*** Begin section ***

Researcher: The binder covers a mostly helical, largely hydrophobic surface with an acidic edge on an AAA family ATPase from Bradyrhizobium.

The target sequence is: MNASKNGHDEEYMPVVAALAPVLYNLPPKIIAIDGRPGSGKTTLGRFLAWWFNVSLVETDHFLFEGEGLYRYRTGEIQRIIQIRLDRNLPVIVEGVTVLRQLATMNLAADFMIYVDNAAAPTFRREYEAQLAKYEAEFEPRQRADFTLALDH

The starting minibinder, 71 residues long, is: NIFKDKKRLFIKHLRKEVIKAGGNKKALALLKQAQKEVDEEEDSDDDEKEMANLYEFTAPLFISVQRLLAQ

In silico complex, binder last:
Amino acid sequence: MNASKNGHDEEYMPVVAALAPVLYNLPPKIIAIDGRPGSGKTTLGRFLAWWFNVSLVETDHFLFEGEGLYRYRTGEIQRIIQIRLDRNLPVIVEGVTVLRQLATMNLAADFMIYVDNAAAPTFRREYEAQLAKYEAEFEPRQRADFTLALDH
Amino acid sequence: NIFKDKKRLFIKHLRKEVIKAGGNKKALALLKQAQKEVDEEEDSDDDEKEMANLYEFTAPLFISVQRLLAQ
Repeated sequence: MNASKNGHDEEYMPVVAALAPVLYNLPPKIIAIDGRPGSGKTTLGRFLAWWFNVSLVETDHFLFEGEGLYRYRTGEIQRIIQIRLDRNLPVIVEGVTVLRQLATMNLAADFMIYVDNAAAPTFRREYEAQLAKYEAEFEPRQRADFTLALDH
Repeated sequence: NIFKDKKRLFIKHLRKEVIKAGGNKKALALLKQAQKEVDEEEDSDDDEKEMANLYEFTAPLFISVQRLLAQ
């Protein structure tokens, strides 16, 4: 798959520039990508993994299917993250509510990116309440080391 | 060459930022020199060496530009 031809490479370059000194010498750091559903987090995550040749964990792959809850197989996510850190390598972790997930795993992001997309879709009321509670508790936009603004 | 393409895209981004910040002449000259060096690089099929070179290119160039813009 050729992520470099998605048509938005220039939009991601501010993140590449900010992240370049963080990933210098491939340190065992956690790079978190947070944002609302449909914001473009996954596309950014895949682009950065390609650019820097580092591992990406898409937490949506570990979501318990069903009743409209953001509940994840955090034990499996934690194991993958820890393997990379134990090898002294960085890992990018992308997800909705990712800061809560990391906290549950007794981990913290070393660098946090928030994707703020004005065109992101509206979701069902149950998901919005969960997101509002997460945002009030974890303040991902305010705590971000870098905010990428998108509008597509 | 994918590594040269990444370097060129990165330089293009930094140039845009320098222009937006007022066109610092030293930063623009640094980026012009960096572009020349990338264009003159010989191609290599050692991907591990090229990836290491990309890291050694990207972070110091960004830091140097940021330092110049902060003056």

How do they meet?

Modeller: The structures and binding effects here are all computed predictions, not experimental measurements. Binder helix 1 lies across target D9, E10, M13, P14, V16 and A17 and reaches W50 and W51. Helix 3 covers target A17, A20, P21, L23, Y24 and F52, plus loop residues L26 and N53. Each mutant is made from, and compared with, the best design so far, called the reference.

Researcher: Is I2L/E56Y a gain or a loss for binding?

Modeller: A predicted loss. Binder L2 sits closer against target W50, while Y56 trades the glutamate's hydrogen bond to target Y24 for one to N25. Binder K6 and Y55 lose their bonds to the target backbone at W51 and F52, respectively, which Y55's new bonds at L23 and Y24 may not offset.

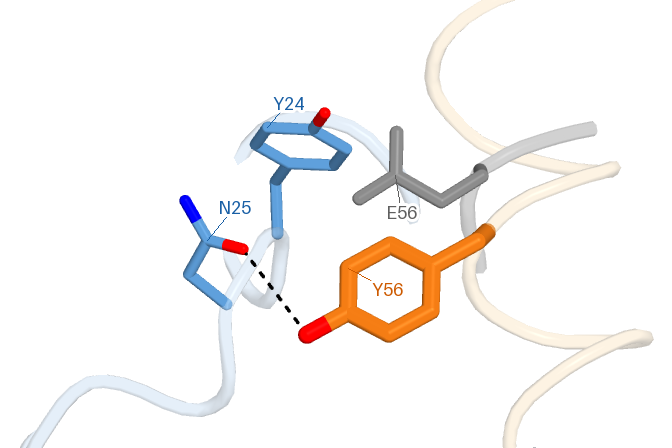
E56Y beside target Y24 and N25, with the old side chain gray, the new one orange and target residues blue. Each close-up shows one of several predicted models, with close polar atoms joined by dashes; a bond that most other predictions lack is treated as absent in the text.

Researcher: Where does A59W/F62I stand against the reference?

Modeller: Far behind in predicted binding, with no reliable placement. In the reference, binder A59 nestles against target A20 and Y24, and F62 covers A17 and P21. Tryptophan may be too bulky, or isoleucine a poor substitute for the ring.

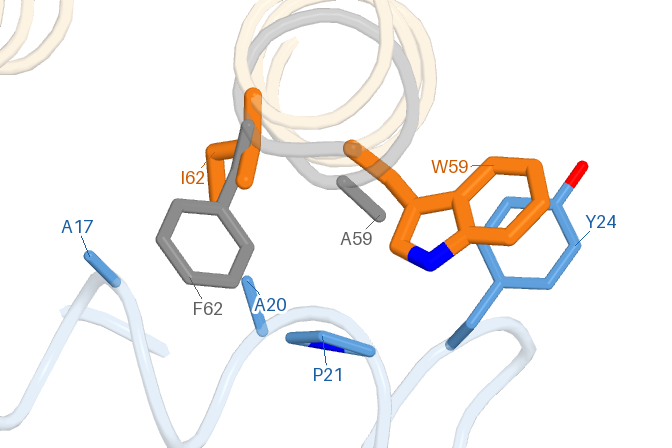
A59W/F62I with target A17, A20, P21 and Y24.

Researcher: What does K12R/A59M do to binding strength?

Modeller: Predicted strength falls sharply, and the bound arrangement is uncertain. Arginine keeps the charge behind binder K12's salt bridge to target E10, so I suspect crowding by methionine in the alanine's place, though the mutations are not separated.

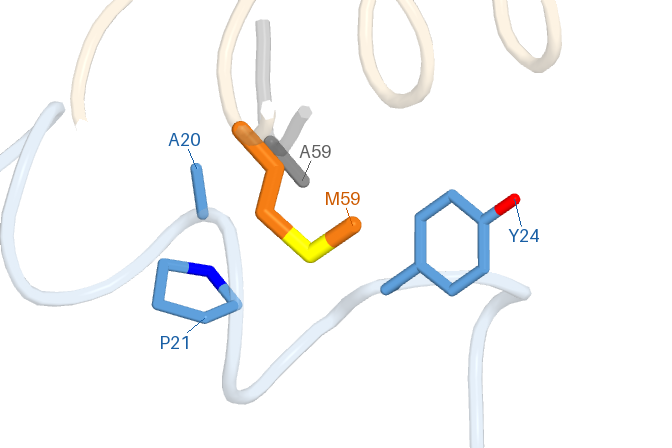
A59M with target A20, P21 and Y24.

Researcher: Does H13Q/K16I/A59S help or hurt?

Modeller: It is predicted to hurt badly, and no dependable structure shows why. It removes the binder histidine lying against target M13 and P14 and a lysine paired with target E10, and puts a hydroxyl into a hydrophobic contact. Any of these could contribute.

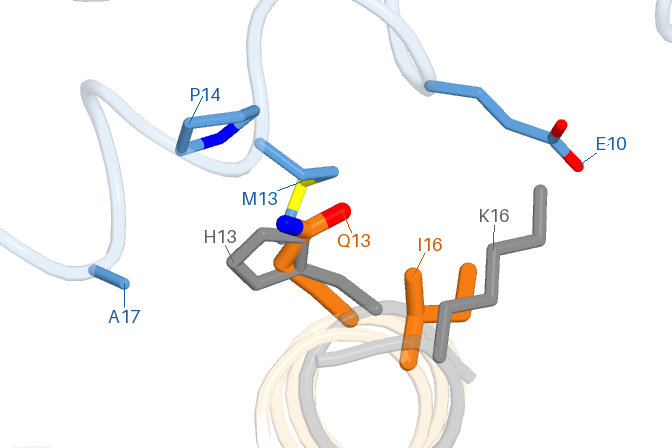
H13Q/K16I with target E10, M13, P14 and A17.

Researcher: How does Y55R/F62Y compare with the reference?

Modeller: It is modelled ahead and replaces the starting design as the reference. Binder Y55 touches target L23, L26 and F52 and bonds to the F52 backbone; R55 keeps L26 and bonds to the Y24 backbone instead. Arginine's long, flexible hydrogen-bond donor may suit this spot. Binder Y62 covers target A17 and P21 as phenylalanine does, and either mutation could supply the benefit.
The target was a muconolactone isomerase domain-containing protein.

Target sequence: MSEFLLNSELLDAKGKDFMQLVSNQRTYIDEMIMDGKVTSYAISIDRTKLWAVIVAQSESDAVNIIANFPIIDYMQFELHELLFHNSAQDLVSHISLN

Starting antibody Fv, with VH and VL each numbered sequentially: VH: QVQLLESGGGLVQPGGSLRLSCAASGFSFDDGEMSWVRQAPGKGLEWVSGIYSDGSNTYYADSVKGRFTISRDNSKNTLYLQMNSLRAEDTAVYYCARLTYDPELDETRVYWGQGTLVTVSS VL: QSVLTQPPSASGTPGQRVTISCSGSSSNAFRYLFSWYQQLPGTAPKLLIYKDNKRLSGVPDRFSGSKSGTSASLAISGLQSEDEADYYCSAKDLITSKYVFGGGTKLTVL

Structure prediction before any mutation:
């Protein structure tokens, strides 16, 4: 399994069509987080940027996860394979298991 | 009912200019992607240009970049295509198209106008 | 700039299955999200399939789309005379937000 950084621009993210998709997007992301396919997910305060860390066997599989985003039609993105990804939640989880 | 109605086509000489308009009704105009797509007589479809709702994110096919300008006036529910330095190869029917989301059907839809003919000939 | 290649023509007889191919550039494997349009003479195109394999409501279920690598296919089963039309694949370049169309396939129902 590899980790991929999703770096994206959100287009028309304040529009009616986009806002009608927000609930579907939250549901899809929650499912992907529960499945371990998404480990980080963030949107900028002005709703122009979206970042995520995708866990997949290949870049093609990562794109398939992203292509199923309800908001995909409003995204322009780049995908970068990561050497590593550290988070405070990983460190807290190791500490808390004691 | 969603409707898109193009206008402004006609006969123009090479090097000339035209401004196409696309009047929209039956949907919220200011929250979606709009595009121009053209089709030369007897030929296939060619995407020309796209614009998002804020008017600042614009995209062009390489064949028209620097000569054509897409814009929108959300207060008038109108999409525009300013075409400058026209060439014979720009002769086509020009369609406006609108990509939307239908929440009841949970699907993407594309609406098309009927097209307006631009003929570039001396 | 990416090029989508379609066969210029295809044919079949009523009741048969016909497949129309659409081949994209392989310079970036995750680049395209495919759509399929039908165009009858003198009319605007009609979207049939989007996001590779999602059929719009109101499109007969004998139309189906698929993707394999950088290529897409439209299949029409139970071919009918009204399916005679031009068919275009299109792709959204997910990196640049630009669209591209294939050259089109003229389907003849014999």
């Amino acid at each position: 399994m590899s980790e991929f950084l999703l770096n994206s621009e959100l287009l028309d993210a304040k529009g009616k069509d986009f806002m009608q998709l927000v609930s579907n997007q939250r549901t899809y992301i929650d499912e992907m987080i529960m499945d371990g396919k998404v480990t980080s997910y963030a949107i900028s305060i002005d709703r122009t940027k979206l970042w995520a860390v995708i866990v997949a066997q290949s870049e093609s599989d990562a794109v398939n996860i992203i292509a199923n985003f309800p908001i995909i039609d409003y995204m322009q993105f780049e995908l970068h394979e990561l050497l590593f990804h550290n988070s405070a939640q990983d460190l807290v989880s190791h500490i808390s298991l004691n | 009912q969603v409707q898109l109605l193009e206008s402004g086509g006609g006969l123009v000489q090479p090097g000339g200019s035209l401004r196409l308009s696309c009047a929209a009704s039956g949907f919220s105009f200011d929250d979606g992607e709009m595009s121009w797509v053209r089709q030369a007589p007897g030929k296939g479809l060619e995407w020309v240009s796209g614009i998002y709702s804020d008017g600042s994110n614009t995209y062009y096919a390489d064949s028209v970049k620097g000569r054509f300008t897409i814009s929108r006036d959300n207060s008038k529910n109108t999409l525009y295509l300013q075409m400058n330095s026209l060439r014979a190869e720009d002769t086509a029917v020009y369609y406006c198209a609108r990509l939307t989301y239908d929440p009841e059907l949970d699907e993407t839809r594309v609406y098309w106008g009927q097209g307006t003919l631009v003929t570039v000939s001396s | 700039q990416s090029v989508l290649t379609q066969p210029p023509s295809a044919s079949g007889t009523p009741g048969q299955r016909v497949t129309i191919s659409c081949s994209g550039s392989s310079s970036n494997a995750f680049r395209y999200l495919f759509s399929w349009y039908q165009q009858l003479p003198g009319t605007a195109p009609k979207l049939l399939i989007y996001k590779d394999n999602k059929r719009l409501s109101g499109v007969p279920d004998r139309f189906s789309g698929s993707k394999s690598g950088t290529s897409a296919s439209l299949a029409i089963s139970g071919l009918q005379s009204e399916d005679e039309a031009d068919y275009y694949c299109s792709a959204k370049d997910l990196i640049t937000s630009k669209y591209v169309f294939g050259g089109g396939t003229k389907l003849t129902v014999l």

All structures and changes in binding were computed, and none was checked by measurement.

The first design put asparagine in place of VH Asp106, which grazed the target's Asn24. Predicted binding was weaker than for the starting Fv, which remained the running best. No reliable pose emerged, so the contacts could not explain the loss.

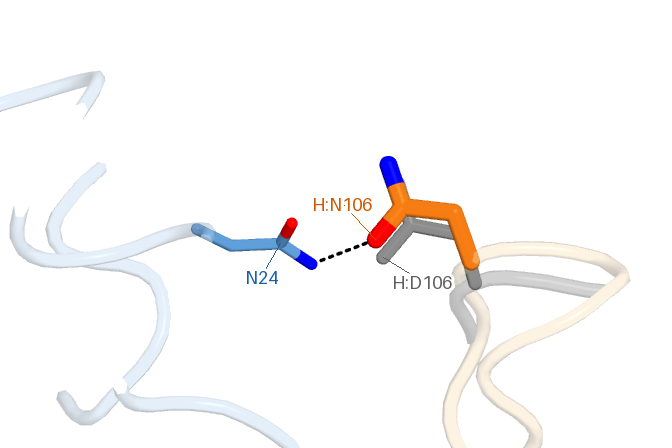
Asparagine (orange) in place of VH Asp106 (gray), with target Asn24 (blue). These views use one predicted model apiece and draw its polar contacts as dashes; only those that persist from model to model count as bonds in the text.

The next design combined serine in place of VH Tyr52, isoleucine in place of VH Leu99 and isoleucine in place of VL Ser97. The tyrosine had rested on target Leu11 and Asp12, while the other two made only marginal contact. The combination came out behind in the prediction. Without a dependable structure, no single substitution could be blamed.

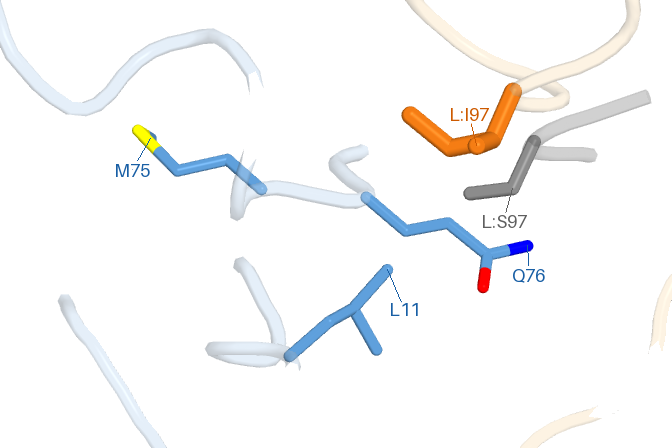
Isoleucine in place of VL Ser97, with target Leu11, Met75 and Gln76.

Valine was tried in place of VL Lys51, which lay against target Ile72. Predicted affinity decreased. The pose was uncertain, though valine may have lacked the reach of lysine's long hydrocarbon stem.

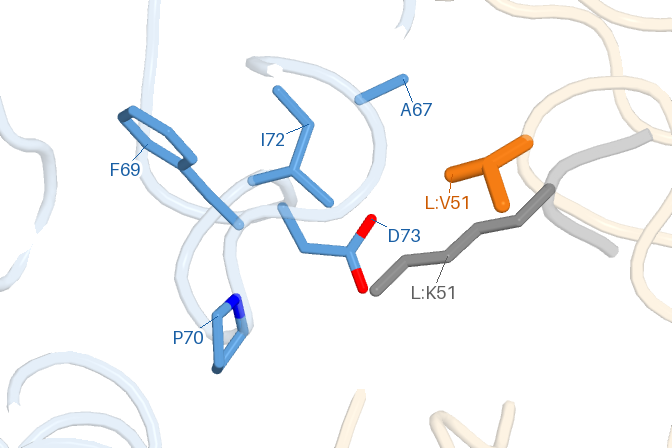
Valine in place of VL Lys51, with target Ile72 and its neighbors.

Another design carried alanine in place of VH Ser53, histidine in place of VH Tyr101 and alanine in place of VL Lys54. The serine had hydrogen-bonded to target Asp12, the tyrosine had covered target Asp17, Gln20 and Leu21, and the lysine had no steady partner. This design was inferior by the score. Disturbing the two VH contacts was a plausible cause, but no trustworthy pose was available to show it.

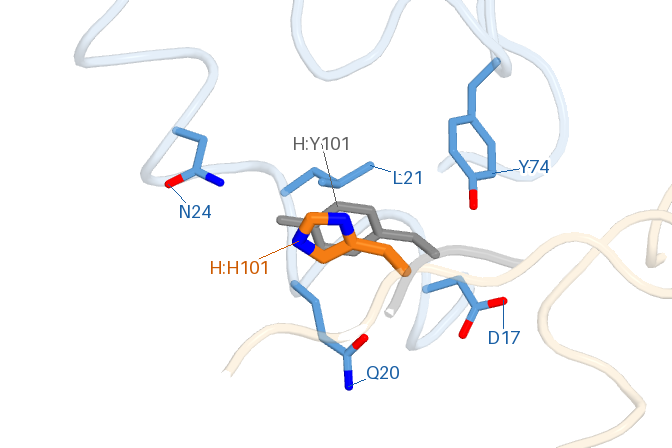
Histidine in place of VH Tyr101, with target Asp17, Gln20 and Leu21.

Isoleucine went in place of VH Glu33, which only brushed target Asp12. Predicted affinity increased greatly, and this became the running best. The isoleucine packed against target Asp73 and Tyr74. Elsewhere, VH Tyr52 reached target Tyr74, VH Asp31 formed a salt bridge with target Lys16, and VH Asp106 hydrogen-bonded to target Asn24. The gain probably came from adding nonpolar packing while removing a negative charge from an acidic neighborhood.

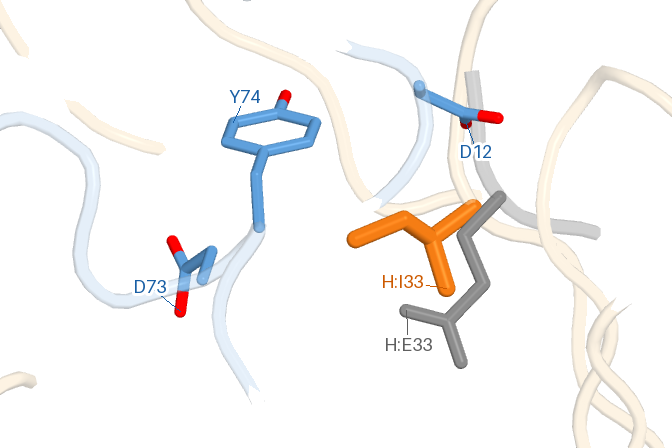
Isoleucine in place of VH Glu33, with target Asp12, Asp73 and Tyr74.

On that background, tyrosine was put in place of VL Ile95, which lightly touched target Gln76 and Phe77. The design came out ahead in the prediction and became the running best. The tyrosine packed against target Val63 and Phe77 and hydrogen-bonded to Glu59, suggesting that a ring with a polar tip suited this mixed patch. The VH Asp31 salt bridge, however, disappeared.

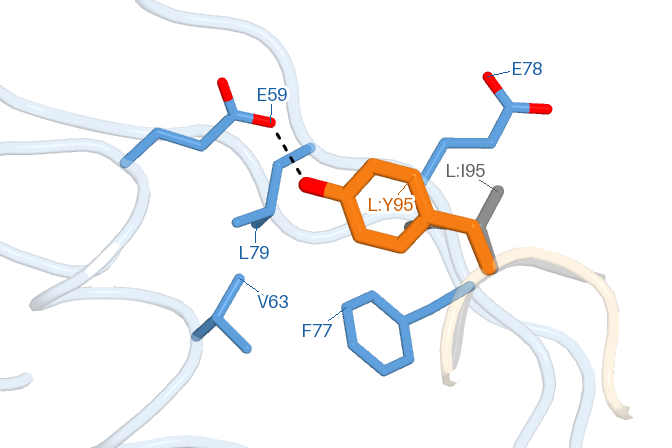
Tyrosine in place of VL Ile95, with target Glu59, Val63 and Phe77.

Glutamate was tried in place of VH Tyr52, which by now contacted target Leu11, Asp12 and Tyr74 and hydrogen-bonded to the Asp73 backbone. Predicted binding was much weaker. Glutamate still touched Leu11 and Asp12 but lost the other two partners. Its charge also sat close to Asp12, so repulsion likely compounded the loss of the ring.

*** End section ***

## TASK STATEMENT:
The string "behind" marks the lines to return from the material. Copy each one.

## WRITTEN SOLUTION:
Modeller: Far behind in predicted binding, with no reliable placement. In the reference, binder A59 nestles against target A20 and Y24, and F62 covers A17 and P21. Tryptophan may be too bulky, or isoleucine a poor substitute for the ring.
Modeller: Predicted strength falls sharply, and the bound arrangement is uncertain. Arginine keeps the charge behind binder K12's salt bridge to target E10, so I suspect crowding by methionine in the alanine's place, though the mutations are not separated.
The next design combined serine in place of VH Tyr52, isoleucine in place of VH Leu99 and isoleucine in place of VL Ser97. The tyrosine had rested on target Leu11 and Asp12, while the other two made only marginal contact. The combination came out behind in the prediction. Without a dependable structure, no single substitution could be blamed.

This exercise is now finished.